If this sounds familiar, certain themes of The End of Time are close to those of Patricio Guzmán’s poetic but disturbing 2010 documentary Nostalgia for the Light, which made the same point regarding the telescopes of the Atacama Desert in Chile. Guzman’s interest is more directly political than Mettler’s: he contrasts gazing into the astronomically distant past with the difficulty that Chile still has in scrutinizing its own recent past, namely the Pinochet era.
The politics of Mettler’s film are more strictly environmental: the notion that human intervention can undo in a lifetime the ecosystems that have taken millions of years to evolve. But his film is more generally concerned with the gradual unfolding of ideas and visual images through time—that is, in the viewer’s mind. The End of Time is less interesting when offering explicit insights of commentators—including Mettler himself, who contributes a drawling, stoner-ish voiceover—than when letting images do the work, following digressive turns that don’t obviously build up to an essayistic argument but are immensely suggestive nonetheless.

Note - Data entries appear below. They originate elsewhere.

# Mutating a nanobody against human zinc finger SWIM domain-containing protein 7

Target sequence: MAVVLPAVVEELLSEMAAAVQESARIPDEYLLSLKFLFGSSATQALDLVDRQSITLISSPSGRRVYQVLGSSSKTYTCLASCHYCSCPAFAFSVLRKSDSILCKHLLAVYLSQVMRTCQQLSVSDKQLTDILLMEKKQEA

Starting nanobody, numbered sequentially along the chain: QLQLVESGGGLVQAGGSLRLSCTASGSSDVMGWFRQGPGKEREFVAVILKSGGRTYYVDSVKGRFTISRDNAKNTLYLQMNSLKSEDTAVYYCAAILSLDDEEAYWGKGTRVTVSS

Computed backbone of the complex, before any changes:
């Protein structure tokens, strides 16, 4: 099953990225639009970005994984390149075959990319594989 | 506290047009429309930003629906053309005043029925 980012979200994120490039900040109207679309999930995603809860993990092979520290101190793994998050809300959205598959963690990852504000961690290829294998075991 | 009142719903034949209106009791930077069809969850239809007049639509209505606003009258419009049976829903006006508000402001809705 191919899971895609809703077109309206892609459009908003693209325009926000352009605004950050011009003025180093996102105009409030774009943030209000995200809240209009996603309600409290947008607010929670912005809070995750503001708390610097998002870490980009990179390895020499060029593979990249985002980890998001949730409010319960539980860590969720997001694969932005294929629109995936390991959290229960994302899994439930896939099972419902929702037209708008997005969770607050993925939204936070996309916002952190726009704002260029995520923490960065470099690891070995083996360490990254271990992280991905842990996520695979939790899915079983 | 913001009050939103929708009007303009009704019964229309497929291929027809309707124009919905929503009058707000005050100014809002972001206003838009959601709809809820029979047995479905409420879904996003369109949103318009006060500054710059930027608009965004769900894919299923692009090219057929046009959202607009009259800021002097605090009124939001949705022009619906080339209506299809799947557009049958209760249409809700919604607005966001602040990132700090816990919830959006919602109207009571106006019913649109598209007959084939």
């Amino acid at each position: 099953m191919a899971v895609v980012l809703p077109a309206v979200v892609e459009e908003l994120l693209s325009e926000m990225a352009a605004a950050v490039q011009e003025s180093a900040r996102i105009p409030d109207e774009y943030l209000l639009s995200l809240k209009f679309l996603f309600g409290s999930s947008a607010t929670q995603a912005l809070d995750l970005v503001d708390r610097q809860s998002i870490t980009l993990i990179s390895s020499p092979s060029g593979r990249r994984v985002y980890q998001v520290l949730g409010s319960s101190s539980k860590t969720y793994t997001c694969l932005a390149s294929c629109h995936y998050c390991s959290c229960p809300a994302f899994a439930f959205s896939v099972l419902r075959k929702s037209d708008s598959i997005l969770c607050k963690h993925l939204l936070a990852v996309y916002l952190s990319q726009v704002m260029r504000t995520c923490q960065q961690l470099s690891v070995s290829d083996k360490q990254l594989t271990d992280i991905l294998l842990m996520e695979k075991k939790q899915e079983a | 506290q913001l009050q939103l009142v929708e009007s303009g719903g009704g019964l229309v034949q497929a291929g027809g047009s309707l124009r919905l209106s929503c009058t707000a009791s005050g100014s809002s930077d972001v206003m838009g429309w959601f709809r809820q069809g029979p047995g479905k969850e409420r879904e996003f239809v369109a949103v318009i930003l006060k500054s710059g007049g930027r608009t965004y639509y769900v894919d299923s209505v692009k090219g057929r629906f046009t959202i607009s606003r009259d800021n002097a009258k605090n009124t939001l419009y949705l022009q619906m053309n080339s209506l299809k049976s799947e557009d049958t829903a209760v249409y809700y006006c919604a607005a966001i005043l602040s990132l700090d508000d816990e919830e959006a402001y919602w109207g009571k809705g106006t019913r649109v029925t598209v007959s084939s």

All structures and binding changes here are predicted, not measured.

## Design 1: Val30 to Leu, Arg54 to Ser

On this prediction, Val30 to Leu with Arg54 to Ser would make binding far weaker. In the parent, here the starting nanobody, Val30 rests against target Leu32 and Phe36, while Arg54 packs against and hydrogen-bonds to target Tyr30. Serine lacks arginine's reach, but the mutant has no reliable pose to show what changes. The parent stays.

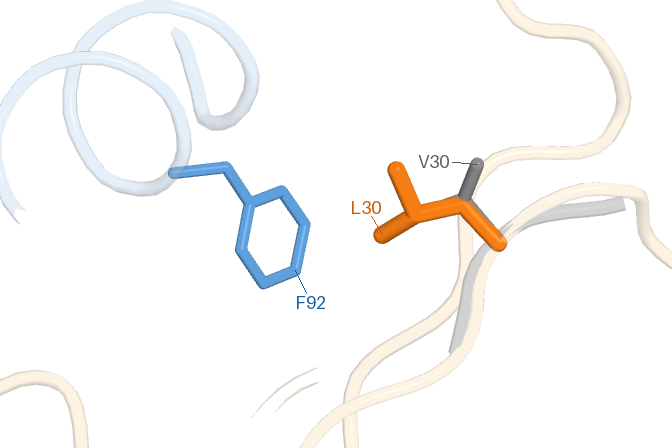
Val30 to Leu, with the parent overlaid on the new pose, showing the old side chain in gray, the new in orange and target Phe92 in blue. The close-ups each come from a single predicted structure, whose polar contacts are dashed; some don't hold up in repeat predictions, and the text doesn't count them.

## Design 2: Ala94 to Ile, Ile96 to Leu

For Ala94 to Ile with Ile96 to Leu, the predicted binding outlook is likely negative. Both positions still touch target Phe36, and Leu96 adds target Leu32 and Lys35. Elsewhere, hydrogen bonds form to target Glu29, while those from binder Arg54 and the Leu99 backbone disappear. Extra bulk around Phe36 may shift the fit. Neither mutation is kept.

A key figure in the Eighties “Ontario New Wave,” and sometime DP to Atom Egoyan, Mettler last ventured into this leisurely style of idea exploration in his three-hour philosophical travelogue Gambling, Gods and LSD (02). That film explored the human search for transcendence through such means as gaming, religion, and acid. This new, shorter film (109 minutes) is of a piece with its predecessor; it could have been called CERN, Ferns, and CGI. There’s a touch of the acid mindset here, certainly: towards the end, many of Mettler’s images come together in an abstract montaged freak-out that might have made a very effective credits sequence, but feels too trippily “heyy-wowww” when incorporated into the main body of the film. At moments, The End of Time come perilously close to a tone of nebulous new-age amazement, a touch too Koyaanisqatsian for comfort.
But what I like about the film is that, by and large, it evades stating specifically what it’s about. The End of Time confirms its own argument that phenomena exist only insofar as human beings identify them, fix them with names. A commentator in Bhutan points out “In reality, there’s no such thing as time by itself”; and, if I understand right, the Higgs Boson only exists insofar it’s named as such, given classification as an observed object. This is only a film about the end of time if that’s what you choose to call it: you could equally see it as a picture of Mettler’s observational habits and his infectious curiosity about imponderables.
Of course, you might also conclude that this is “really” a film about film. One scientist here notes that the aim of particle physics is “to probe regions of time that we can’t actually see naturally”—something that has always been a specialist area of cinema’s expertise. We eventually learn what happened to Joe Kittinger: descending back to earth, he fell faster than the speed of sound, yet had the impression of being suspended, as though time had stopped. This paradox will be familiar to cinephiles from their own experience of the strange elasticity of cinematic time. Why can an eight-hour Lav Diaz film seem a relative breeze, while two hours watching Pacific Rim feel like untold eternities?